La réduction du nombre de quartiers prioritaires devra permettre de concentrer les aides pour éviter les saupoudrages. Il faudra cependant veiller à ce que cela se traduise bien par une concentration des efforts, et non par une baisse des dotations en faveur de la politique de la ville.

Nous saluons enfin le nouveau programme de rénovation urbaine, qui va dans le bon sens, même si l’enveloppe budgétaire pourrait être encore plus importante. Ce premier geste s’inscrit dans la continuité du précédent programme de rénovation urbaine.

Je formulerai un dernier regret, qui concerne les conseils citoyens. Nous aurions aimé qu’on leur laisse plus de souplesse, plus de possibilités de s’adapter à la réalité des territoires, à ce qui existe déjà et fonctionne, tout en garantissant la nécessaire concertation avec les habitants. J’espère que ces conseils n’entraîneront pas de lourdeurs supplémentaires, car cela freinerait le fonctionnement des territoires.

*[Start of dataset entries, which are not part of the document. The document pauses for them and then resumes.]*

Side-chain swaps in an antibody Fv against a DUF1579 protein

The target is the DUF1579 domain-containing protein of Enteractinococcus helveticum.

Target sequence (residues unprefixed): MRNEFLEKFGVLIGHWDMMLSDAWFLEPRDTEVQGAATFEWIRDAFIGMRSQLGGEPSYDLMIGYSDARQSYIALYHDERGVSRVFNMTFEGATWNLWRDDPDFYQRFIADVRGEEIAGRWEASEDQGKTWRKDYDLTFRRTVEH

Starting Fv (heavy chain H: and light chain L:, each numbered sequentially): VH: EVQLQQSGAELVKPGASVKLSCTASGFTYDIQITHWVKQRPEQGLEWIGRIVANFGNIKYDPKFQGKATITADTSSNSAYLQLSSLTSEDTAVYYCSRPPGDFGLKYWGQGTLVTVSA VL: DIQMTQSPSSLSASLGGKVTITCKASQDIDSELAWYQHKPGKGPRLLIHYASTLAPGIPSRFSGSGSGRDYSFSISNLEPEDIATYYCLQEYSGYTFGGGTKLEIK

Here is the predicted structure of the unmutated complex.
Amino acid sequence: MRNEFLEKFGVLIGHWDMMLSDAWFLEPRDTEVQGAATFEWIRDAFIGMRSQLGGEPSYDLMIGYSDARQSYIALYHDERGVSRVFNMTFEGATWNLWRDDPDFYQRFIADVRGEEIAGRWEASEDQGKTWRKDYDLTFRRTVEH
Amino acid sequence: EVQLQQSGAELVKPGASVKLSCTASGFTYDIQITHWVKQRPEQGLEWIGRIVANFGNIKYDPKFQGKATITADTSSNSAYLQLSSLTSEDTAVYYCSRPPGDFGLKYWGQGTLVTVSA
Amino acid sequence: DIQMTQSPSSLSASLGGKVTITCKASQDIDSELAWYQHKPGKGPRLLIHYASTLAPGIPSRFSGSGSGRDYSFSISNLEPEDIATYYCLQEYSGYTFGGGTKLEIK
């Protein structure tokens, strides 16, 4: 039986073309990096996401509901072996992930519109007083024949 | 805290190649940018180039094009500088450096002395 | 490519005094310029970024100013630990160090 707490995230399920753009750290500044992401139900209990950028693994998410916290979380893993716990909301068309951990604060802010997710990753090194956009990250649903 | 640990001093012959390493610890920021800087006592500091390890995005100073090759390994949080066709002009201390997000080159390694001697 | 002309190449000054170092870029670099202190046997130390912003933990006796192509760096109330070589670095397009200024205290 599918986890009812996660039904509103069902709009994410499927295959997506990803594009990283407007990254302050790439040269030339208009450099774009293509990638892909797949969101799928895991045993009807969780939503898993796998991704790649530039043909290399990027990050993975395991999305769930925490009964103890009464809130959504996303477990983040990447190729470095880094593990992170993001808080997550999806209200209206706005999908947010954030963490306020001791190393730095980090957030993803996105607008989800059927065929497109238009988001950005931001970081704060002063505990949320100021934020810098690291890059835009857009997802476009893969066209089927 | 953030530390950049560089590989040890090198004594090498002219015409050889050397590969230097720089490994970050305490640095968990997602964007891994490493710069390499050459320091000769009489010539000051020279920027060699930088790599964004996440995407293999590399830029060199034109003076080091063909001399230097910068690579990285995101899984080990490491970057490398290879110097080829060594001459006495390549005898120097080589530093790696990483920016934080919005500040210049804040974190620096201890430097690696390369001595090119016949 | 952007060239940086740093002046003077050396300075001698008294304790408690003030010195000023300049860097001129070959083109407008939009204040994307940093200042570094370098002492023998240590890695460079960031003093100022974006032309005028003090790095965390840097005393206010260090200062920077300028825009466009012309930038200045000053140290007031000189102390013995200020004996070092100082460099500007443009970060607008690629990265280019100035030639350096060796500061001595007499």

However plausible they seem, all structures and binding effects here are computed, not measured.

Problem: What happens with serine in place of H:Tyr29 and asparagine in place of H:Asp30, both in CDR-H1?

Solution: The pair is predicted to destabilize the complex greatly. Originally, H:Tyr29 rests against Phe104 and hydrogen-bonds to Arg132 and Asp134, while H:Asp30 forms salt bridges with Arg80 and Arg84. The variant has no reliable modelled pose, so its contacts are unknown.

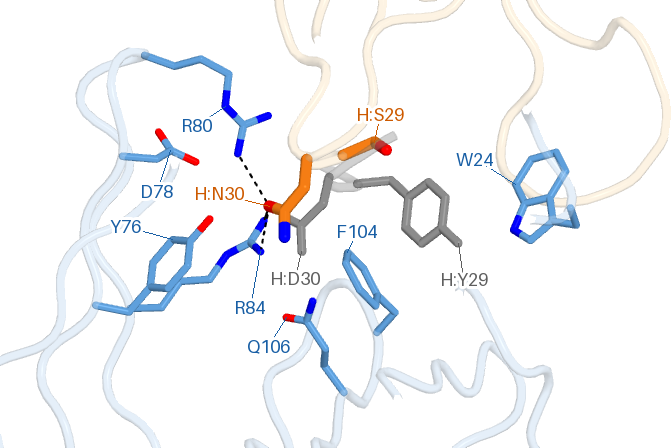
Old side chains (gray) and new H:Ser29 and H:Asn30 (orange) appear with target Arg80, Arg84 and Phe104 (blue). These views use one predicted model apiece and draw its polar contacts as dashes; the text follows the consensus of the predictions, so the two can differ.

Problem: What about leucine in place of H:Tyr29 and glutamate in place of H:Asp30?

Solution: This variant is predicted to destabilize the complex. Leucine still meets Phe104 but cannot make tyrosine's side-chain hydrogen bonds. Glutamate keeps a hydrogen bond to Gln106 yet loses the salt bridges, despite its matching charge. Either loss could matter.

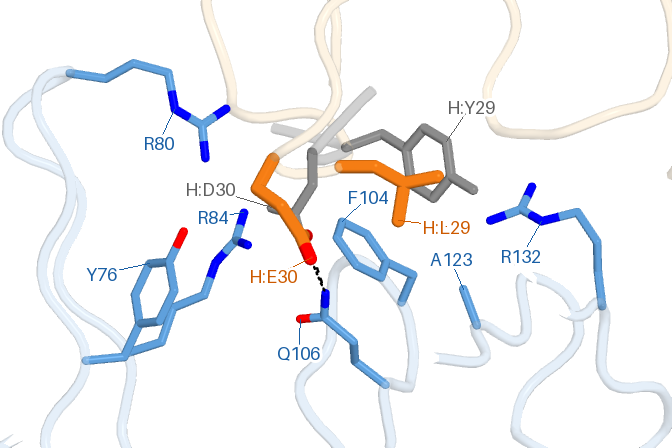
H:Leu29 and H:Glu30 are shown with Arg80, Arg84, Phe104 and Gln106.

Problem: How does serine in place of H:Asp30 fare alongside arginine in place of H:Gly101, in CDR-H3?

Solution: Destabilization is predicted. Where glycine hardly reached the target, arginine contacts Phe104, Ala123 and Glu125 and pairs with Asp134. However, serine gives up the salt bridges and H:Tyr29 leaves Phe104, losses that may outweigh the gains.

En conclusion : une géographie prioritaire fondée sur un critère objectif, une coproduction, des cosignatures, des amendements qui nous permettent d’avoir la certitude que les départements et les régions soutiendront la politique de la ville, un contrat unique qui allie humain et urbain, et un peuplement qui, nous l’espérons, monsieur le ministre, renforcera la mixité sociale, dans la continuité de l’effort engagé depuis dix ans.

Avant d’en terminer, je tiens à souligner que les territoires qui sortiront de la géographie prioritaire seront véritablement accompagnés ; vous nous avez rassurés sur ce point tout à l'heure. Nous espérons que vos propos seront traduits dans les faits, afin que les territoires concernés reçoivent un réel soutien. Pour cela, il faut que l’ensemble des ministères jouent le jeu.

Une moitié de notre groupe votera ce projet de loi, tandis que l’autre moitié s’abstiendra. Il n’y aura donc aucun vote négatif. (Mmes Chantal Jouanno et Marie-Thérèse Bruguière ainsi que M. le rapporteur applaudissent.)